Estamos em um observacional calcado na performance de sua protagonista-atração, em busca do espetáculo visual e narrativo extraído da miséria social e da presença cênica de sua personagem. Não vemos aqui uma escancaramento do encontro entre realizador e a pessoa filmada, marca predominante da produção documental brasileira, especialmente após Santo Forte, de Eduardo Coutinho (certamente um filme-marco para o documentário dos anos 90-00). Essa opção pelo olhar sem o ponto de vista assumido de quem filma, sem a experiência de quem é de fora do espaço filmado, sem o choque de culturas e experiências entre diretor e personagem, em alguma medida, já demonstra um objetivo estratégico de Estamira: expor o resultado de um processo (sobretudo seus efeitos dramáticos-estéticos), e não o processo pelo qual se chegou a esse resultado.

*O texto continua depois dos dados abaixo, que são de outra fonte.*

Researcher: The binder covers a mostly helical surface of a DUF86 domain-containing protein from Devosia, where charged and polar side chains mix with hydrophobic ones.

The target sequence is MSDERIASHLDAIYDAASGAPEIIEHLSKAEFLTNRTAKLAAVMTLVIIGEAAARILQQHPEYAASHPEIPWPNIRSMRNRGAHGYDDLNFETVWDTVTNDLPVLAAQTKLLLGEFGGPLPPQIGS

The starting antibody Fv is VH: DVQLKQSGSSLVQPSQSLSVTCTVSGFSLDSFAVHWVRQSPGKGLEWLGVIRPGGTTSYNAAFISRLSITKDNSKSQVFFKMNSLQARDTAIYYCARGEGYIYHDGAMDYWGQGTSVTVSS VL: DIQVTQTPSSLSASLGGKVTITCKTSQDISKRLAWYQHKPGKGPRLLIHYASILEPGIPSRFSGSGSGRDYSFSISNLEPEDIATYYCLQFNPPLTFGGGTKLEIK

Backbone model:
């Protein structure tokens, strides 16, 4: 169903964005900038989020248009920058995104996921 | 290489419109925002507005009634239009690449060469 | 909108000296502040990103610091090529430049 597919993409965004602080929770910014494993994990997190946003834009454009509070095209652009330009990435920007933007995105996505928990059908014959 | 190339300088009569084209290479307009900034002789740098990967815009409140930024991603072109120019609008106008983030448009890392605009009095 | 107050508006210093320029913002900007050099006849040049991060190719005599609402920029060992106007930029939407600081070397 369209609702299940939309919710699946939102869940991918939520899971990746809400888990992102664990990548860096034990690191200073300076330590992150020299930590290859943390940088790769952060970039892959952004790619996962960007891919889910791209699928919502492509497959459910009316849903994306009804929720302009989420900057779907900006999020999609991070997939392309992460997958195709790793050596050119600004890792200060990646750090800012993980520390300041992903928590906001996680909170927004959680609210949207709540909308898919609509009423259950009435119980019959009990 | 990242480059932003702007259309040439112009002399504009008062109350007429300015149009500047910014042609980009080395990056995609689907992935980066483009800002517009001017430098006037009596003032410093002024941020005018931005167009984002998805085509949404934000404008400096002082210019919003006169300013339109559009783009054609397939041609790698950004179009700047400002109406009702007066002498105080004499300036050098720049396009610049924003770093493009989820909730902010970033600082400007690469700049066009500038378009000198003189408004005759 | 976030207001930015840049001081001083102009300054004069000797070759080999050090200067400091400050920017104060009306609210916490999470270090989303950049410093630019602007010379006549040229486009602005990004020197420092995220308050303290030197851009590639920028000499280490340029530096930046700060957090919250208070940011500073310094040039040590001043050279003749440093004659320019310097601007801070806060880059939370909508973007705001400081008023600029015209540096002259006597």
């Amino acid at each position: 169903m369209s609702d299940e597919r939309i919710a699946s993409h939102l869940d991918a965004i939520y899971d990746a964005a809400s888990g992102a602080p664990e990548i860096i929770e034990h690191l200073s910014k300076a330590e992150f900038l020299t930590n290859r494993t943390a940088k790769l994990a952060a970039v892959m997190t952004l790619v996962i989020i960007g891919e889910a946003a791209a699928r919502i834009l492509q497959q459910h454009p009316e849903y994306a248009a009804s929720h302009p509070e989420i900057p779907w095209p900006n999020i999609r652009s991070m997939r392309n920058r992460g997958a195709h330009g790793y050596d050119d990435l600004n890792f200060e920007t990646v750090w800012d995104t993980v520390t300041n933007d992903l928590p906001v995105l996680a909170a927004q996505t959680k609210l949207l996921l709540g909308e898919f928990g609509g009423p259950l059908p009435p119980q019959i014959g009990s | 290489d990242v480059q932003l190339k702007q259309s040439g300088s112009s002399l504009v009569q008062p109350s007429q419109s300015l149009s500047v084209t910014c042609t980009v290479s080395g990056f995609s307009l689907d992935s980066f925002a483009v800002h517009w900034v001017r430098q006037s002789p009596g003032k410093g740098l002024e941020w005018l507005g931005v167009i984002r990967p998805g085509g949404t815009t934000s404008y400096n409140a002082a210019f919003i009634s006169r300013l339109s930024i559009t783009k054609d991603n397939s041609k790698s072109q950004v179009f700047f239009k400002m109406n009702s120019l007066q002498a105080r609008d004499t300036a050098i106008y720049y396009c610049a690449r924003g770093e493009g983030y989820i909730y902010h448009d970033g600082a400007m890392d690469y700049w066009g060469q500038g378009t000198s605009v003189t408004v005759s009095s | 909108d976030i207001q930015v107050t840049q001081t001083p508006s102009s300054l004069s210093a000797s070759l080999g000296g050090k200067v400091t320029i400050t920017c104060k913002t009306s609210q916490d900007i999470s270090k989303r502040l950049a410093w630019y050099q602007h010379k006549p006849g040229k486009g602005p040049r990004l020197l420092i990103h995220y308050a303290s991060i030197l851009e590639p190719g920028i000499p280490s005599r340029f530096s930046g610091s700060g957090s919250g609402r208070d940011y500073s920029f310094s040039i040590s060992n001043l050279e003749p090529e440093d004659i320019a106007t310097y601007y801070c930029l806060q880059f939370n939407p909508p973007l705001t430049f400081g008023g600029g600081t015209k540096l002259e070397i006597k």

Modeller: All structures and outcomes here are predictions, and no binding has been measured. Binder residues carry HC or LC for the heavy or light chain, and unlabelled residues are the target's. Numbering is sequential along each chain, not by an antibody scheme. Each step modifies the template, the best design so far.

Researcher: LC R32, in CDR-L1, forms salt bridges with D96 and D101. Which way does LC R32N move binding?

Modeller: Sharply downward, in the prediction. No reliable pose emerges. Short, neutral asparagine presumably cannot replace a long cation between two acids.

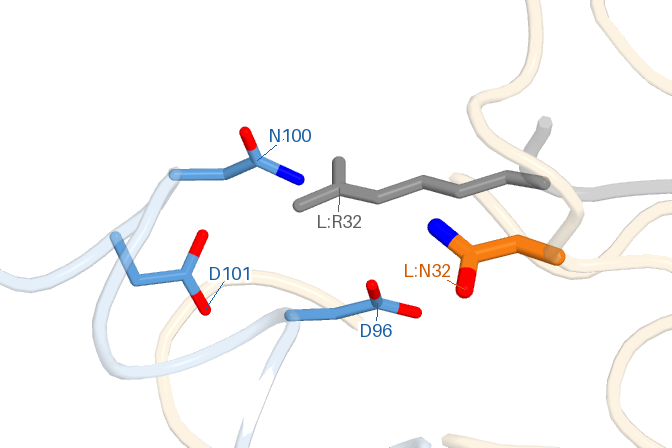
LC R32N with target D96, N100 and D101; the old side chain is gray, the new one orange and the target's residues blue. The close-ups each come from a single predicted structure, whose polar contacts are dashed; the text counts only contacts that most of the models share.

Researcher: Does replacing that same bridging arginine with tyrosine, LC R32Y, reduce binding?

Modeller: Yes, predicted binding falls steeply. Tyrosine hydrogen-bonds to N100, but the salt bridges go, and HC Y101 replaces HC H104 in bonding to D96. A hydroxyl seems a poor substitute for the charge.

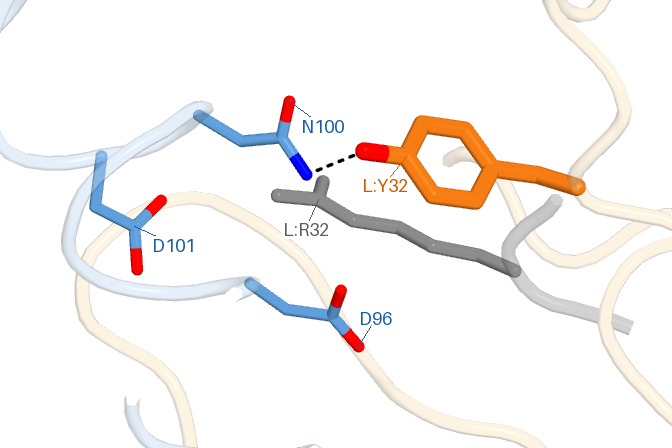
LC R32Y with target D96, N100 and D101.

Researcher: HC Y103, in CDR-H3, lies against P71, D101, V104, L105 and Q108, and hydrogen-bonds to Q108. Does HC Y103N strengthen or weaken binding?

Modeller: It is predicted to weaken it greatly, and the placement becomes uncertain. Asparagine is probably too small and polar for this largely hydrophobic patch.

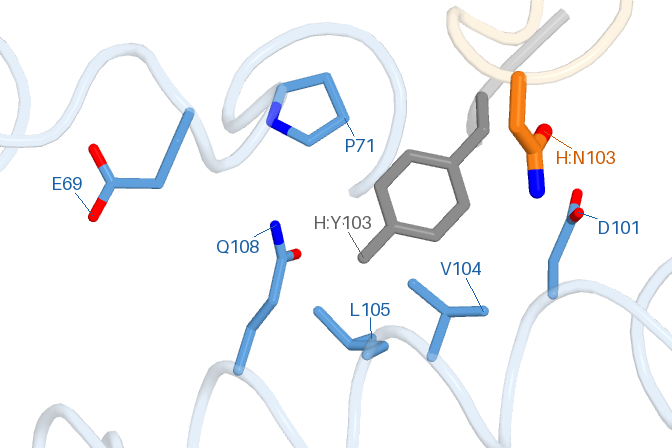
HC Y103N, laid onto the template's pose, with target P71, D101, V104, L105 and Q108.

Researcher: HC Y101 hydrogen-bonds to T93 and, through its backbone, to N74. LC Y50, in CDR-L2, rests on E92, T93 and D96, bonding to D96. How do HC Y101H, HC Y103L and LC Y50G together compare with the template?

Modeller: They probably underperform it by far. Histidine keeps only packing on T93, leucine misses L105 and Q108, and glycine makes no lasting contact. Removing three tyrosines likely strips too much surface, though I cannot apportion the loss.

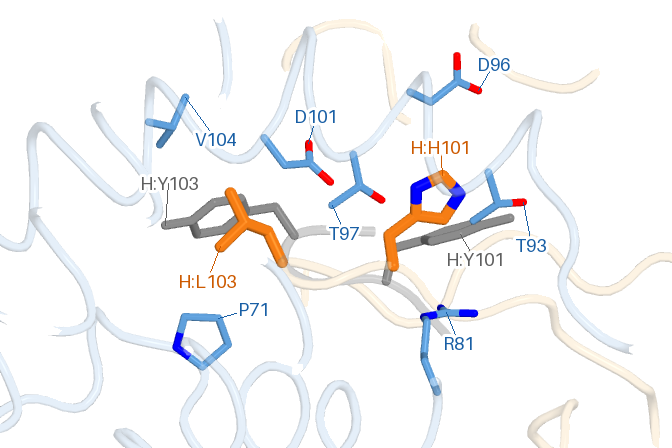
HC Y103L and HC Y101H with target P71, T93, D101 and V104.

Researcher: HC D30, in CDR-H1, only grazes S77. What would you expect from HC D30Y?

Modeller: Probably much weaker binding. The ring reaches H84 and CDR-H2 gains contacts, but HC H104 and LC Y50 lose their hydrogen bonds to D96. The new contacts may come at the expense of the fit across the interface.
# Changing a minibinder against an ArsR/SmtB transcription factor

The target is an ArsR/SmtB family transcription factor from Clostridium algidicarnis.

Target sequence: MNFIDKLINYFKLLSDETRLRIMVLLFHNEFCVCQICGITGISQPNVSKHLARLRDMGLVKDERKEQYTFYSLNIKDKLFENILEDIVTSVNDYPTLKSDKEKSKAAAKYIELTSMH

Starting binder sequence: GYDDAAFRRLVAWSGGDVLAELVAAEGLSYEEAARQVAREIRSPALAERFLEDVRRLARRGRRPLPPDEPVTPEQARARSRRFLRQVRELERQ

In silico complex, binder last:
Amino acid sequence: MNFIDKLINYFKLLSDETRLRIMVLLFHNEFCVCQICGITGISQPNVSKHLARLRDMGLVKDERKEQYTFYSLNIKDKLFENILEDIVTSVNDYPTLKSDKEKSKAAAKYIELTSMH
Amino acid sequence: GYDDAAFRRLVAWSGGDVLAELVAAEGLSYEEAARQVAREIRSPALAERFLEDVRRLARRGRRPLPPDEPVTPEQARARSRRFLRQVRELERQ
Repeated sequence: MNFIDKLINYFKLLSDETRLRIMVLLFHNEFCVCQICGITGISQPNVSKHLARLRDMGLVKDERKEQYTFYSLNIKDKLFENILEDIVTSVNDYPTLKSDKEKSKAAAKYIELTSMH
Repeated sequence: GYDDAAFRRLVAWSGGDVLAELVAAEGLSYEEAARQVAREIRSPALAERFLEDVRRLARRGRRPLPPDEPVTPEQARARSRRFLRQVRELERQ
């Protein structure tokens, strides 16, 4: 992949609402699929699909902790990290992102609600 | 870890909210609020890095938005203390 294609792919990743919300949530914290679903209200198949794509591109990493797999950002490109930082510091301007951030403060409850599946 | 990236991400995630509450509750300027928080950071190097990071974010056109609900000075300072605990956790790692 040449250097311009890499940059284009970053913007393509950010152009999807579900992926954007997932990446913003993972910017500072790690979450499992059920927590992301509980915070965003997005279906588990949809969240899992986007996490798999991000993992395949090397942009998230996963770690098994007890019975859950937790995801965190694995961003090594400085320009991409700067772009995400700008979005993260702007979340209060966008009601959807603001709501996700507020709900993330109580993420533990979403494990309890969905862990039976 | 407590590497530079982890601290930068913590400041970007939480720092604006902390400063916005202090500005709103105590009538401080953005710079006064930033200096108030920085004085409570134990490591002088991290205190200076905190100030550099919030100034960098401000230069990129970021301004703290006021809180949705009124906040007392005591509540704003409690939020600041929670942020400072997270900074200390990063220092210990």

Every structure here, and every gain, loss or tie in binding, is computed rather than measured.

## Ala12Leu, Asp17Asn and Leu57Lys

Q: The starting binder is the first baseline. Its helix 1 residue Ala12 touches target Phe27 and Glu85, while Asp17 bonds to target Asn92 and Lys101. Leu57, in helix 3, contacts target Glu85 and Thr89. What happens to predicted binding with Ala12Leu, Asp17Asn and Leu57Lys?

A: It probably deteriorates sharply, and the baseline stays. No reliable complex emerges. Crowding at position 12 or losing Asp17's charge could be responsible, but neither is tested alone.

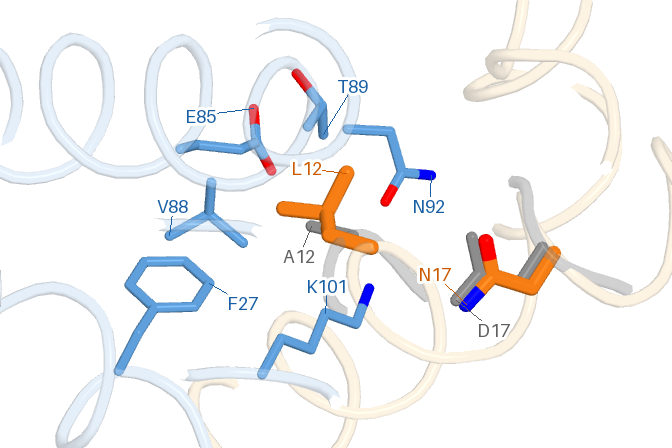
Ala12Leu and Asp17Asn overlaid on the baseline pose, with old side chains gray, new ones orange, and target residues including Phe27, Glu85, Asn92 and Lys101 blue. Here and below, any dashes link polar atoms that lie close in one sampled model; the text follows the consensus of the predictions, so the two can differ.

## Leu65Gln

Para ser compreendido em seus procedimentos, Estamira exige de quem o analisa uma reflexão sobre a ética da imagem, de modo a não vetarmos a proposta do filme baseados em critérios que, antes de serem estéticos, estão comprometidos com um programa de proibições imposto ao documentário. Existe um desejo um tanto voraz, e nem sempre coerente (do qual não excluo alguns de meus textos), em relação ao estabelecimento de regras nessa atividade. Parte da produção tem sido avaliada por meio de delimitações sobre o “permitido” e o “proibido” na relação das imagens com pessoas reais. Para que melhor se discuta o filme, é muito importante evitarmos esse risco – ainda que não sem levá-lo em conta.